BEGIN The records

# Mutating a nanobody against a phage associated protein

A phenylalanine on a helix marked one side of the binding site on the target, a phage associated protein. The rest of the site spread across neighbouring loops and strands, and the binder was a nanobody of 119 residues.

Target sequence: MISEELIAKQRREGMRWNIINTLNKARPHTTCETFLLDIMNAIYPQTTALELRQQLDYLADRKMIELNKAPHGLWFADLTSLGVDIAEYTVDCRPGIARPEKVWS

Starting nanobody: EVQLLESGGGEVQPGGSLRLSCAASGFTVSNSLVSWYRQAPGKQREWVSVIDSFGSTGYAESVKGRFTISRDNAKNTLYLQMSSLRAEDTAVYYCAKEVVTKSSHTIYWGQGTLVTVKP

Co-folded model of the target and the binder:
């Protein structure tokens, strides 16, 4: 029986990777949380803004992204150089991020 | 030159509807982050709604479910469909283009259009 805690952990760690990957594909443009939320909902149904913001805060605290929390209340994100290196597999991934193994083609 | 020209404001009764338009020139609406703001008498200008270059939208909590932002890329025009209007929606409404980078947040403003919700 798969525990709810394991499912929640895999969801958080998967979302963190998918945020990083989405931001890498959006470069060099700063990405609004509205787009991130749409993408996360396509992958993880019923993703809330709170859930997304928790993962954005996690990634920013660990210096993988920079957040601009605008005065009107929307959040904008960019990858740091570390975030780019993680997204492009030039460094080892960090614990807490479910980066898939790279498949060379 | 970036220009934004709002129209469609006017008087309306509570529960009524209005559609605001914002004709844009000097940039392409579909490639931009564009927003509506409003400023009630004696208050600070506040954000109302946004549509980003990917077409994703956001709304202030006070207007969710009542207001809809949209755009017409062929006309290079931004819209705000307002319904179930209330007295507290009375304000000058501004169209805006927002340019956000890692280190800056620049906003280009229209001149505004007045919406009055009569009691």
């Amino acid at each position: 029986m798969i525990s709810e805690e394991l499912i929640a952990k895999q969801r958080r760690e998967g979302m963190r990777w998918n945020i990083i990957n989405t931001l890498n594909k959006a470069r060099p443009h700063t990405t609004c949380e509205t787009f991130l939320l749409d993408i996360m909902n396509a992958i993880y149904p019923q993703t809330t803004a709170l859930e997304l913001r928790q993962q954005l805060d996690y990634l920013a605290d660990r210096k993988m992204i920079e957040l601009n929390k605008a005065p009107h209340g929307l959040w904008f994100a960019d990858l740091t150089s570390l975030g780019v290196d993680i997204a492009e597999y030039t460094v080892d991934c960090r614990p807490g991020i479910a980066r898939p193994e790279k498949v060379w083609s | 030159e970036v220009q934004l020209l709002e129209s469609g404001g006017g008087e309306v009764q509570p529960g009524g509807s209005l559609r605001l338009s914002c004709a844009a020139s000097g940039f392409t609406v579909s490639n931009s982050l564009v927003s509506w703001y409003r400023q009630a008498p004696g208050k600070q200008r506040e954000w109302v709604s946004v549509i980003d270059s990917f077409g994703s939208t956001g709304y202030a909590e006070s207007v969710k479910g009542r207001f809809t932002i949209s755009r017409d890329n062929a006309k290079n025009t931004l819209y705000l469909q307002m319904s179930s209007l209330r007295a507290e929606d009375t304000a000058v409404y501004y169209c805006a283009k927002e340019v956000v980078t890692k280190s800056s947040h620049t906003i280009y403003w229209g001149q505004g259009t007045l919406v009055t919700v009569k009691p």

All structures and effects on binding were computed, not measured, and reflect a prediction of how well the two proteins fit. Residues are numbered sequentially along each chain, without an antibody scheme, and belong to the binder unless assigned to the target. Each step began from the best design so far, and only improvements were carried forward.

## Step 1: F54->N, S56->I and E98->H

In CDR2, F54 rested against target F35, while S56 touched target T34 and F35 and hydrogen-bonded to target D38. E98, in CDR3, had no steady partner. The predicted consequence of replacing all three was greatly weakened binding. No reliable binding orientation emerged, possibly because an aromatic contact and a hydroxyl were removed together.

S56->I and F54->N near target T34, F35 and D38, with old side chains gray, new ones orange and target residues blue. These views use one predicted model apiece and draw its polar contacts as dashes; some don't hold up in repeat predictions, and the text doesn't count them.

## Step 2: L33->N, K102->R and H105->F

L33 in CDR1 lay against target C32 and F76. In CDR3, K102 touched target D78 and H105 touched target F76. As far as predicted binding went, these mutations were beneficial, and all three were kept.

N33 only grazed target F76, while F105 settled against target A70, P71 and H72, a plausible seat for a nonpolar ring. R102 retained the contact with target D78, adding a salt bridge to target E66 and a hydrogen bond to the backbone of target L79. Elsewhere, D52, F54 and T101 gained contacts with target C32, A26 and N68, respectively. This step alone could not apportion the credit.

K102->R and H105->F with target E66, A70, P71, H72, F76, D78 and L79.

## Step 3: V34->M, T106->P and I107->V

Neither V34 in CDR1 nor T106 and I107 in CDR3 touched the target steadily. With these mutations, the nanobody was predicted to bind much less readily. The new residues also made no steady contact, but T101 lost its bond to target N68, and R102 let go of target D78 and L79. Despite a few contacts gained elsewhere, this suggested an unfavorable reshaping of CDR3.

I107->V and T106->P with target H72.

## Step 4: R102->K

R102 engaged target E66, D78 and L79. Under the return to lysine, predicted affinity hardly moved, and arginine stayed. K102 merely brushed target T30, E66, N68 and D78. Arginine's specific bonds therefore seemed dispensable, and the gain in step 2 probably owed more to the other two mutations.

END The records

What needs to be done ->
From the line that contains "## Step 2: L33->N, K102->R and H105->F" through the final line of the entries above, every line must be reproduced exactly and nothing more.

Written answer ->
## Step 2: L33->N, K102->R and H105->F

L33 in CDR1 lay against target C32 and F76. In CDR3, K102 touched target D78 and H105 touched target F76. As far as predicted binding went, these mutations were beneficial, and all three were kept.

N33 only grazed target F76, while F105 settled against target A70, P71 and H72, a plausible seat for a nonpolar ring. R102 retained the contact with target D78, adding a salt bridge to target E66 and a hydrogen bond to the backbone of target L79. Elsewhere, D52, F54 and T101 gained contacts with target C32, A26 and N68, respectively. This step alone could not apportion the credit.

K102->R and H105->F with target E66, A70, P71, H72, F76, D78 and L79.

## Step 3: V34->M, T106->P and I107->V

Neither V34 in CDR1 nor T106 and I107 in CDR3 touched the target steadily. With these mutations, the nanobody was predicted to bind much less readily. The new residues also made no steady contact, but T101 lost its bond to target N68, and R102 let go of target D78 and L79. Despite a few contacts gained elsewhere, this suggested an unfavorable reshaping of CDR3.

I107->V and T106->P with target H72.

## Step 4: R102->K

R102 engaged target E66, D78 and L79. Under the return to lysine, predicted affinity hardly moved, and arginine stayed. K102 merely brushed target T30, E66, N68 and D78. Arginine's specific bonds therefore seemed dispensable, and the gain in step 2 probably owed more to the other two mutations.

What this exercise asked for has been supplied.